(Items listed in a dataset)

------------------------------

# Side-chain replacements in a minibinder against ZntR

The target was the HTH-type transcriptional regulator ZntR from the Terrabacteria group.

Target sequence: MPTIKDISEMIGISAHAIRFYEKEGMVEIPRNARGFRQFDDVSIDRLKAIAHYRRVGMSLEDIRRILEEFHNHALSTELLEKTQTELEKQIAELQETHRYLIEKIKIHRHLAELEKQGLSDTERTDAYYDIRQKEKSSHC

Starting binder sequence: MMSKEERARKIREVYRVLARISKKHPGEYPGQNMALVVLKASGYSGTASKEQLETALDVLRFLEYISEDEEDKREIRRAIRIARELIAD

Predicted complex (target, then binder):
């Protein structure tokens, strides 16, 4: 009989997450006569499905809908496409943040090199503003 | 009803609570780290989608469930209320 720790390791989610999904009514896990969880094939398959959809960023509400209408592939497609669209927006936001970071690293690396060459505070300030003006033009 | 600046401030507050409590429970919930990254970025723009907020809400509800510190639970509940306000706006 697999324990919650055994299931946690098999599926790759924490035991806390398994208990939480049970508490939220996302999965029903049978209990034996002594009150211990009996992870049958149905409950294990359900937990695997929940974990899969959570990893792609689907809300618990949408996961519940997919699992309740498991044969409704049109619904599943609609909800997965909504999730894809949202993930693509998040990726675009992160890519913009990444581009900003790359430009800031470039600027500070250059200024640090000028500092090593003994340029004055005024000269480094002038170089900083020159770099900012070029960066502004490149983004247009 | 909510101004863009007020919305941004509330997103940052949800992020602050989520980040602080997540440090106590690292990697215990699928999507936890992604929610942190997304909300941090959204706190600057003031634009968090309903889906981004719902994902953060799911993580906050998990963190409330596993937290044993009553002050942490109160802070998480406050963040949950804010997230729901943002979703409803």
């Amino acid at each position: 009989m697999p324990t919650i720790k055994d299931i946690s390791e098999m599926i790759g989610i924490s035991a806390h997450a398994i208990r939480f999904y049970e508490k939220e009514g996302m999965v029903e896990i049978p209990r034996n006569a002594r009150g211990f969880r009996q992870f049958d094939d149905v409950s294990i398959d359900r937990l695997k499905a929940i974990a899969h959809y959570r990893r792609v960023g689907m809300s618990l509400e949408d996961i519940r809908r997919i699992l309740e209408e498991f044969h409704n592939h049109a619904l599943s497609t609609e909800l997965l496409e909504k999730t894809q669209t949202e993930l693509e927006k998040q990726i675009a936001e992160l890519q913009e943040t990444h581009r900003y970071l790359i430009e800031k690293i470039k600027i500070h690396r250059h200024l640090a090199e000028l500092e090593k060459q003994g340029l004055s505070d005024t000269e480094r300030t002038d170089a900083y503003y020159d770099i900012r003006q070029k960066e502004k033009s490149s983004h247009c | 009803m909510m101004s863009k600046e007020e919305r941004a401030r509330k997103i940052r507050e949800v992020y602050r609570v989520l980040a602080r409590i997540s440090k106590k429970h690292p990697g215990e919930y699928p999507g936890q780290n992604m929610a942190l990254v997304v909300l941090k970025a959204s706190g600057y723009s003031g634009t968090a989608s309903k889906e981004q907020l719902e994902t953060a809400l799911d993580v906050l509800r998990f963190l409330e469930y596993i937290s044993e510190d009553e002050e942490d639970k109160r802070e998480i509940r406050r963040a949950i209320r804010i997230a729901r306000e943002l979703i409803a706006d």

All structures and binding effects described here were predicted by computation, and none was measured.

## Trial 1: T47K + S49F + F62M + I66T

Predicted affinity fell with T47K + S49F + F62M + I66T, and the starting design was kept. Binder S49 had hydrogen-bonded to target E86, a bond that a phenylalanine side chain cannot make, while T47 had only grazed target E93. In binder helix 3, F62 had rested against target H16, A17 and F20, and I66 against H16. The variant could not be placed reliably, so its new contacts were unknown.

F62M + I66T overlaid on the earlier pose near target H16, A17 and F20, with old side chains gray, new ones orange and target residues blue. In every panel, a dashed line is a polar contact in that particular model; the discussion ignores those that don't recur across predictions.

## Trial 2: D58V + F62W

------------------------------

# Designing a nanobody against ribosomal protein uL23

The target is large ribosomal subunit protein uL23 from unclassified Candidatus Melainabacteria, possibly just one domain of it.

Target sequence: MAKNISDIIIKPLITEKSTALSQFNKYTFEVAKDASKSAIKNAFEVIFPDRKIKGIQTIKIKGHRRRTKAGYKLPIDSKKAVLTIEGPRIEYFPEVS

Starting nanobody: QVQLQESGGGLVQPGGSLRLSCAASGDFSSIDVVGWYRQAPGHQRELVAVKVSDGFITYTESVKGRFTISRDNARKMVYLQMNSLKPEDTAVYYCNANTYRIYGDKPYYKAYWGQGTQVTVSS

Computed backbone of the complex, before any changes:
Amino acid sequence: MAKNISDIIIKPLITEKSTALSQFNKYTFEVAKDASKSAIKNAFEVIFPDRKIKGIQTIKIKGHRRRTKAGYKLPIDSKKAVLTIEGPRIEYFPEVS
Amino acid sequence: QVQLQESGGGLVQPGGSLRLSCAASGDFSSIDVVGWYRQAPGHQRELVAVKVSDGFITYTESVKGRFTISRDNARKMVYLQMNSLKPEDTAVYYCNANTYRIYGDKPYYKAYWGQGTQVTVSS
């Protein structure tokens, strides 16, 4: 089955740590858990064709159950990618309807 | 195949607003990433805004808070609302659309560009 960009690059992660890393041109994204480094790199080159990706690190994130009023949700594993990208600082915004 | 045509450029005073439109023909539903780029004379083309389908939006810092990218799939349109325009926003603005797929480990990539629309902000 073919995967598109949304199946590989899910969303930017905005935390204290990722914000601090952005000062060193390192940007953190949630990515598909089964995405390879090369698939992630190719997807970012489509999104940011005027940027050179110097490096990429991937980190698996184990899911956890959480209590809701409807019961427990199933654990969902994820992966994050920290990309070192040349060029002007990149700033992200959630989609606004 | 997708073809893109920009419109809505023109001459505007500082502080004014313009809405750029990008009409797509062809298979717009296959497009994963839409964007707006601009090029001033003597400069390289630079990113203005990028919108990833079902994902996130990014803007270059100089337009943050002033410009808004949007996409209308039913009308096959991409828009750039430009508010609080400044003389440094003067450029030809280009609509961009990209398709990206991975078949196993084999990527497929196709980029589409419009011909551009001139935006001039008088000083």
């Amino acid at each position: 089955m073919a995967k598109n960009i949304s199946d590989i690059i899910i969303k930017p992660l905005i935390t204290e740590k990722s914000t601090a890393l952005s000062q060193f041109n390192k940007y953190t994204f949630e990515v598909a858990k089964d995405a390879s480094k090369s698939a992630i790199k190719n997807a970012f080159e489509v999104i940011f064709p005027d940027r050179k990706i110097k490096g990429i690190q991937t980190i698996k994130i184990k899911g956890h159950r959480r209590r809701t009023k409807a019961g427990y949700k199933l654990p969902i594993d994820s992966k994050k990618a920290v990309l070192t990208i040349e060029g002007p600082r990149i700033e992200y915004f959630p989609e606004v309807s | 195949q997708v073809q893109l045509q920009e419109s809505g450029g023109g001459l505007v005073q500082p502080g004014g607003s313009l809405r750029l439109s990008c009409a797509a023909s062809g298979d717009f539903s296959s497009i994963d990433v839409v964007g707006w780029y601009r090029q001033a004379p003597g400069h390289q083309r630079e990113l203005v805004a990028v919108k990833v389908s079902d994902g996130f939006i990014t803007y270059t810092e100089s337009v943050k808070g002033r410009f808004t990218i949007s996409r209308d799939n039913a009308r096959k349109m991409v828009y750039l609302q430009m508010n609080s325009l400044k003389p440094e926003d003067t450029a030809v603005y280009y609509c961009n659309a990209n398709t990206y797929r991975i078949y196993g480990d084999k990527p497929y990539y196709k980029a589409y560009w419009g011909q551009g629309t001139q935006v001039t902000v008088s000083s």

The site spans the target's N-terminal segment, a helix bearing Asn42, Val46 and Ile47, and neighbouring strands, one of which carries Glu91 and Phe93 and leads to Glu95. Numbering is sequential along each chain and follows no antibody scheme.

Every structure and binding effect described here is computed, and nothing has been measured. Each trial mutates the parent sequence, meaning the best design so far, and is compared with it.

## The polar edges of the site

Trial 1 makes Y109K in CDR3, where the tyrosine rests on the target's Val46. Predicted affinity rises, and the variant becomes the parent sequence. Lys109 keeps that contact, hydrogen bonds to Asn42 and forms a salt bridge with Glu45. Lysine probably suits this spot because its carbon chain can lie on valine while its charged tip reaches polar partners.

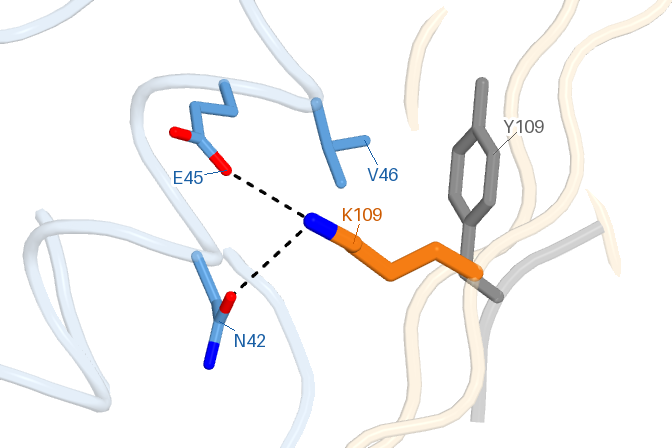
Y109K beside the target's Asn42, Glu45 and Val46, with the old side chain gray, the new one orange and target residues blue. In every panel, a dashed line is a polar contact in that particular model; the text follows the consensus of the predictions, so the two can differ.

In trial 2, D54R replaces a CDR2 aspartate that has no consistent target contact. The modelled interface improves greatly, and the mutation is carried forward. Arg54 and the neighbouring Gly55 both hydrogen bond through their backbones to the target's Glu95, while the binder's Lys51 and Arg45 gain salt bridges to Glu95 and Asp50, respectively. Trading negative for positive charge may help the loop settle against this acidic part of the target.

------------------------------

## WORK TO BE COMPLETED
In the entries above, find the line with "# Side-chain replacements" and the line with "Predicted complex (target, then", then set down exactly those two and every line between them, nothing else.

## COMPLETED TASK
# Side-chain replacements in a minibinder against ZntR

The target was the HTH-type transcriptional regulator ZntR from the Terrabacteria group.

Target sequence: MPTIKDISEMIGISAHAIRFYEKEGMVEIPRNARGFRQFDDVSIDRLKAIAHYRRVGMSLEDIRRILEEFHNHALSTELLEKTQTELEKQIAELQETHRYLIEKIKIHRHLAELEKQGLSDTERTDAYYDIRQKEKSSHC

Starting binder sequence: MMSKEERARKIREVYRVLARISKKHPGEYPGQNMALVVLKASGYSGTASKEQLETALDVLRFLEYISEDEEDKREIRRAIRIARELIAD

Predicted complex (target, then binder):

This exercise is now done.